The decision to use two different adenoviruses (rAd26 in the first dose and rAd5 in the second) further complicates production. Russia has had greater shortfalls producing rAd5 for the second dose, meaning recipients in several countries have experienced long waits for the follow-up shot. Recognizing it had a problem, RDIF rolled out “Sputnik Light” in May 2021 with a purported 79.4 percent efficacy rate. Yet, Sputnik Light is essentially just the first dose of Sputnik V without the harder-to-produce second. It is not the Russian version of the one-shot Johnson & Johnson, just the first half of Sputnik V. Since its rollout in Russia, the RDIF has claimed that Sputnik Light’s efficacy may be as high as 93 percent, based on small-sample studies from Argentina, Libya, and Paraguay.
If Sputnik Is Not As Successful As Claimed, Why Has There Been So Much Hype and Concern About It?
Sputnik V has its own social media presence—on Facebook, Instagram, and Twitter. The RDIF’s public relations machine highlights virtually every delivery of the drug across the world, no matter how small or delayed. Press releases note that the drug is “registered” in over seventy countries.
Russian state media do not, though, report the fact that many of the countries that have registered it are not using it, either because Russia cannot deliver, because it is more expensive, or due to new safety concerns or the lack of local demand. They have also avoided addressing delivery shortfalls and the growing anger toward Russia in places that once embraced Sputnik V. One distributor in India, for example, imported 3 million vials of Sputnik V but has administered less than 950,000 doses so far, and some private clinics have canceled orders.

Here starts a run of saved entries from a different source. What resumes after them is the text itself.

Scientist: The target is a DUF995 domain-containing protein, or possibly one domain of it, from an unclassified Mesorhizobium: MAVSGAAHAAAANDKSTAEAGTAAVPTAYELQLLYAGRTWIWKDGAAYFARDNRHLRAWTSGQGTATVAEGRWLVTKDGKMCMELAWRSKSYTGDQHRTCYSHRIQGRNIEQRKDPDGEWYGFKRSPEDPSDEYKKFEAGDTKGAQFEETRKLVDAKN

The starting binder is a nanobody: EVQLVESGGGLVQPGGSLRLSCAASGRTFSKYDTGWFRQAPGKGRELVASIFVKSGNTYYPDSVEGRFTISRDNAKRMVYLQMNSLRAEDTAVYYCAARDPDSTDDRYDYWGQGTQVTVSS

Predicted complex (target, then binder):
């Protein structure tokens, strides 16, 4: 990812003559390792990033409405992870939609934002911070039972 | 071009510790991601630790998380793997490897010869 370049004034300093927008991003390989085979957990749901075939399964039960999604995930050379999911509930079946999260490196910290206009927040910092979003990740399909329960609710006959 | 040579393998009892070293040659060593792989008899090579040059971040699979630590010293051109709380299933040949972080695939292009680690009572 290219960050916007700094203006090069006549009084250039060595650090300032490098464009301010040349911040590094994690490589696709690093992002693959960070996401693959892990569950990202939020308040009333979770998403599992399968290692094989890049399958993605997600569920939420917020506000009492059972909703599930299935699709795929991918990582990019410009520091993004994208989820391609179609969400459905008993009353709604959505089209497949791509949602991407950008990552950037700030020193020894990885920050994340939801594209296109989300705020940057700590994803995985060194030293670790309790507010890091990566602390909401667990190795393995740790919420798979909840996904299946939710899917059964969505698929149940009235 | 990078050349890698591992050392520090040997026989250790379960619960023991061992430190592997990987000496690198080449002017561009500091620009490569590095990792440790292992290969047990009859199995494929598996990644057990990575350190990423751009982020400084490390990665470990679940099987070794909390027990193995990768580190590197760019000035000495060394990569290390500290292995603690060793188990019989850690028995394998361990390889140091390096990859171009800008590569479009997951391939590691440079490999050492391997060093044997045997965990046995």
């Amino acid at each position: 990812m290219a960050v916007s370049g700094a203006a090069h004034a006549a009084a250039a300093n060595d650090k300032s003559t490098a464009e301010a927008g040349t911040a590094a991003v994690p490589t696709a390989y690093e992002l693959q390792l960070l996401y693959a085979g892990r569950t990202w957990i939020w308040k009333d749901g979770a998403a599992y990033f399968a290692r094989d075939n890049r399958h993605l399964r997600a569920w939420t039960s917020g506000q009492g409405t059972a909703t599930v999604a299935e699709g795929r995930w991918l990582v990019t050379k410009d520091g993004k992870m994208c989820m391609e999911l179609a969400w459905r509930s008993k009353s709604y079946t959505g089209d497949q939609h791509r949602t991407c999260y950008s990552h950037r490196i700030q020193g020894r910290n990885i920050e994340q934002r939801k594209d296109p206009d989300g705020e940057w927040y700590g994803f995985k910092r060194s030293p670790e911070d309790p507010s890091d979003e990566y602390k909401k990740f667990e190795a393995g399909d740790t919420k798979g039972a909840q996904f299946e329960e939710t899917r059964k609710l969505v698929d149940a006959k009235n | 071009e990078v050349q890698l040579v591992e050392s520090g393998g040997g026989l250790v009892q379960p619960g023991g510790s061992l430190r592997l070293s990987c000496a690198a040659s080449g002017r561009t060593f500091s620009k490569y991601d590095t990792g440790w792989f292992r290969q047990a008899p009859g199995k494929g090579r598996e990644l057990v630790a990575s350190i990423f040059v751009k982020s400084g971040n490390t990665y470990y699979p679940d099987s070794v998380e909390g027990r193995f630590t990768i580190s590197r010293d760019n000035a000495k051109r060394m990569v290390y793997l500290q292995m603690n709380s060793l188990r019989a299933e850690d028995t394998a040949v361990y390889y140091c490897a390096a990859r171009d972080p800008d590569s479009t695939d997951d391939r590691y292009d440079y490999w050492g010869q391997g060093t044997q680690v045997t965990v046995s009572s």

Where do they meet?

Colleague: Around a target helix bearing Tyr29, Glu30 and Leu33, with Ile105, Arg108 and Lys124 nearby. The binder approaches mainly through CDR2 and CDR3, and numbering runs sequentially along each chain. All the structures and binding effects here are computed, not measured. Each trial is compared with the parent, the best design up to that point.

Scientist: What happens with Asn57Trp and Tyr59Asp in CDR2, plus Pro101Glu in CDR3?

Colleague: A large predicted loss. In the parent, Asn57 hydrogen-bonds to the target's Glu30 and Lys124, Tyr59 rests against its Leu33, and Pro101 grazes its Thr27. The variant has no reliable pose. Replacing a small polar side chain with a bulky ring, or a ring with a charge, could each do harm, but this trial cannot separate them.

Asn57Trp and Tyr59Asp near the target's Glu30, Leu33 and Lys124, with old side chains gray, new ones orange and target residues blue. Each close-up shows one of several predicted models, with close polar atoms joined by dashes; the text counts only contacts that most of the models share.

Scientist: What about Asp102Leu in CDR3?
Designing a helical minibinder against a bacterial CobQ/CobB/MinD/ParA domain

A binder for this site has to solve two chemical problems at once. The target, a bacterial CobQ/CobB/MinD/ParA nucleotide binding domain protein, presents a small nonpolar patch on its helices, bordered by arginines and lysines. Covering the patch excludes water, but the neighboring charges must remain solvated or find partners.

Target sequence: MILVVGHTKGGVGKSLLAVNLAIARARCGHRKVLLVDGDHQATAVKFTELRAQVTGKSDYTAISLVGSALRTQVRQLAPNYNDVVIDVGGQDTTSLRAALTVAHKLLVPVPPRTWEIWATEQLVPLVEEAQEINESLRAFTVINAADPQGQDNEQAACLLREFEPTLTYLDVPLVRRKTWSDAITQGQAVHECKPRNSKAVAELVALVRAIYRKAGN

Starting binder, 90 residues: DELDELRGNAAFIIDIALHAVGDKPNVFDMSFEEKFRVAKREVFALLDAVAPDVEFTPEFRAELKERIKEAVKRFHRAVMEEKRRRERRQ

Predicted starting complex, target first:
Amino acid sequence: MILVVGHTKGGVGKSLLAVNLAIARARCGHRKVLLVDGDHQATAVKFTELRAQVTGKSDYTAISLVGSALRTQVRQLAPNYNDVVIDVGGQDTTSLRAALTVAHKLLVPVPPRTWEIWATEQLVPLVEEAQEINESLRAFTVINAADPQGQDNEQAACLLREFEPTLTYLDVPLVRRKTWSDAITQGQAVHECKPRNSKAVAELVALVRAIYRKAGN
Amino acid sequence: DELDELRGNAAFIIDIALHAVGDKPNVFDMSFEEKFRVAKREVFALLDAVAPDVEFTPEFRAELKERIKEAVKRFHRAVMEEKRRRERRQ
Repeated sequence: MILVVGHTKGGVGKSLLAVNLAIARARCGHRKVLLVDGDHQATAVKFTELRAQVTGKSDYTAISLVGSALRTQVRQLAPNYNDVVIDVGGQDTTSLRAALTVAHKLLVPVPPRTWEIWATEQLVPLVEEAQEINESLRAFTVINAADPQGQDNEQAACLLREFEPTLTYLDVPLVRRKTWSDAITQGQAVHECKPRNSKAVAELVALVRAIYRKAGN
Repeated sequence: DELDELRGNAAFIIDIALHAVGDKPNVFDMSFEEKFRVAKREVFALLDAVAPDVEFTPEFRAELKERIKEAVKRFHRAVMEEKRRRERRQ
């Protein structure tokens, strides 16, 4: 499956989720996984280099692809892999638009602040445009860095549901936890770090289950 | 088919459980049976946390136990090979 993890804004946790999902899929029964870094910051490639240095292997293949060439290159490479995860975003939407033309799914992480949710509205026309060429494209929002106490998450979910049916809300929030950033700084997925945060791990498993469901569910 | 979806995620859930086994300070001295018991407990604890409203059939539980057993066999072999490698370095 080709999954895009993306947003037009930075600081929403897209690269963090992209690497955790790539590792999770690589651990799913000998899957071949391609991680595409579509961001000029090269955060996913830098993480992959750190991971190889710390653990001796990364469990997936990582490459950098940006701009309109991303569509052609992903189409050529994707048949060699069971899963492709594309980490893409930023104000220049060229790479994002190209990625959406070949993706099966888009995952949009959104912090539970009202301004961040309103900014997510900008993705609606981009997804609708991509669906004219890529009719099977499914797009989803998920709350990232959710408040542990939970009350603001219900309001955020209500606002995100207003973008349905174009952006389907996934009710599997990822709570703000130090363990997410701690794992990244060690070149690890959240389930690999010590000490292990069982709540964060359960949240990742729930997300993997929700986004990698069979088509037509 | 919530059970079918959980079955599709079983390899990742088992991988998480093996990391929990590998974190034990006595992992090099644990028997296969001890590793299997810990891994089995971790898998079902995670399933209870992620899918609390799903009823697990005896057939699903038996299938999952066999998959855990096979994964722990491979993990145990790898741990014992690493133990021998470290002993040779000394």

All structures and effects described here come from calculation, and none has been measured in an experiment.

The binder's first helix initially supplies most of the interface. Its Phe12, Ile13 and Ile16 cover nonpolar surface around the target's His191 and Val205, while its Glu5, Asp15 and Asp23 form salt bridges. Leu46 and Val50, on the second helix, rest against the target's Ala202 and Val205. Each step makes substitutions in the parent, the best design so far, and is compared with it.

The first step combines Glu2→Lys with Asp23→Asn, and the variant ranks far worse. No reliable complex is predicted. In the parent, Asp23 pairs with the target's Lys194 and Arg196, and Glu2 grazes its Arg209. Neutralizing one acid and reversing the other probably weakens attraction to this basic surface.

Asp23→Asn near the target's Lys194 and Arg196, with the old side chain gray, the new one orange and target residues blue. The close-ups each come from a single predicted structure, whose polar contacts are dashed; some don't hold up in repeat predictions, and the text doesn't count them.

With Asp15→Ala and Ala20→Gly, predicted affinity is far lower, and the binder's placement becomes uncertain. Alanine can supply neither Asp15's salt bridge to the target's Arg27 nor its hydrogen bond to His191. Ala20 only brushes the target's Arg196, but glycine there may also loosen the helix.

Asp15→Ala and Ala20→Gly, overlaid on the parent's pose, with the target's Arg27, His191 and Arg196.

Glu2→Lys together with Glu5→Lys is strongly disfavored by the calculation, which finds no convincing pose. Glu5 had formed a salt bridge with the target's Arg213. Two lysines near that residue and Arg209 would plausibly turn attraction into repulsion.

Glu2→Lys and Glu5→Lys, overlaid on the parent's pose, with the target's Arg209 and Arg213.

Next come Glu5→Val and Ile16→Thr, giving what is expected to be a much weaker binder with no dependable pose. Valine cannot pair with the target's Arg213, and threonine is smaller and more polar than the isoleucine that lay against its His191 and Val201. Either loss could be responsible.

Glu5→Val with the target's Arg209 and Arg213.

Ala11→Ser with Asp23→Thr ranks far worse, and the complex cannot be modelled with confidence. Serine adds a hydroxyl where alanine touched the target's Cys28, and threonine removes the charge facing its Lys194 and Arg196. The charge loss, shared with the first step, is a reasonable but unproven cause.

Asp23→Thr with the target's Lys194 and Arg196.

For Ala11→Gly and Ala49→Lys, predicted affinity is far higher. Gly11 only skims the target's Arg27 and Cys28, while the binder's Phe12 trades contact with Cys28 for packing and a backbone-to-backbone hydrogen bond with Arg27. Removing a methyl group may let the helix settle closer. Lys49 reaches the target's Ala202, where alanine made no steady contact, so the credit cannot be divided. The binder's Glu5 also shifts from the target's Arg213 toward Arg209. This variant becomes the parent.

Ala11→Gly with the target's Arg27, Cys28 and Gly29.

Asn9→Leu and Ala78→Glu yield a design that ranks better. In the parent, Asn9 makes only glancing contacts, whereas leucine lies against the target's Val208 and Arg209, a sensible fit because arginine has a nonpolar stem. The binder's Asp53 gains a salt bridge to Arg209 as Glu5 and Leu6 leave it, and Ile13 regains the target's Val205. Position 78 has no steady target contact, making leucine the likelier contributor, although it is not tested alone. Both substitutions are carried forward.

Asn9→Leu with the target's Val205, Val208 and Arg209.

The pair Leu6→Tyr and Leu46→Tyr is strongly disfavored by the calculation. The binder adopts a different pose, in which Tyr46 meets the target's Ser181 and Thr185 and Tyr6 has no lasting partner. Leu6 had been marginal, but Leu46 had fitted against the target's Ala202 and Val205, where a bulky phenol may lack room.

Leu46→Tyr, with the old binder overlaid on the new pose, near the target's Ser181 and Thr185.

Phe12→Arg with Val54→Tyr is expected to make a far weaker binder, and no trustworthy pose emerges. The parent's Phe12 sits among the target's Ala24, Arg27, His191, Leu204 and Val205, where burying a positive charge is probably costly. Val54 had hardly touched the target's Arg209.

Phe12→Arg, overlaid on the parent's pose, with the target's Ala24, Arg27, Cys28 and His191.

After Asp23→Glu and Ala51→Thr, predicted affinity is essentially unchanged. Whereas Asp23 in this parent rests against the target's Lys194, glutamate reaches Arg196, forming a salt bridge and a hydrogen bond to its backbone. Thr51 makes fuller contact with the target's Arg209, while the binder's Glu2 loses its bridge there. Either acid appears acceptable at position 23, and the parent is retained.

Yet, the country still has plans to produce 850 million more vaccines per year. Sputnik V costs nearly 50 percent more than the AstraZeneca vaccine on the Indian private market and must be stored at -18 degrees Celsius (-0.4 degrees Fahrenheit), making it less economic and more cumbersome to use in a country like India.
Sputnik V has also run into regulatory hurdles. The World Health Organization in September 2021 stopped its emergency review over insufficient data and quality control issues at a Russian factory. According to press reports, formal approval is not expected before the first quarter of 2022 at the earliest. South Africa thus far has refused emergency-use authorization, citing multiple safety and data transparency concerns. South African regulators have also raised concerns that the formula used in the vaccine’s second dose may not be safe for use in a population with high HIV positivity rates, as noted in its October 18 press release announcing its decision to defer approval of the Russian vaccine. This announcement caused neighboring Namibia to stop using the vaccine. Brazil had similar safety and quality control concerns. It eventually approved Sputnik V only for use among healthy adults and with several stringent conditions.
The vaccine is not approved for use in Canada, China, the European Union, Japan, South Korea, South Africa, or the United States. That compounds Sputnik V’s authorization review in multiple countries that see these jurisdictions as credible regulators and look to them for guidance in evaluating new drugs.
Correction: This piece has been updated to reflect the latest information on Russia’s vaccinated population, a more accurate description of Sputnik V’s construction, RDIF’s response to international production delays, and a more nuanced description of the response by African authorities to Russia’s vaccine.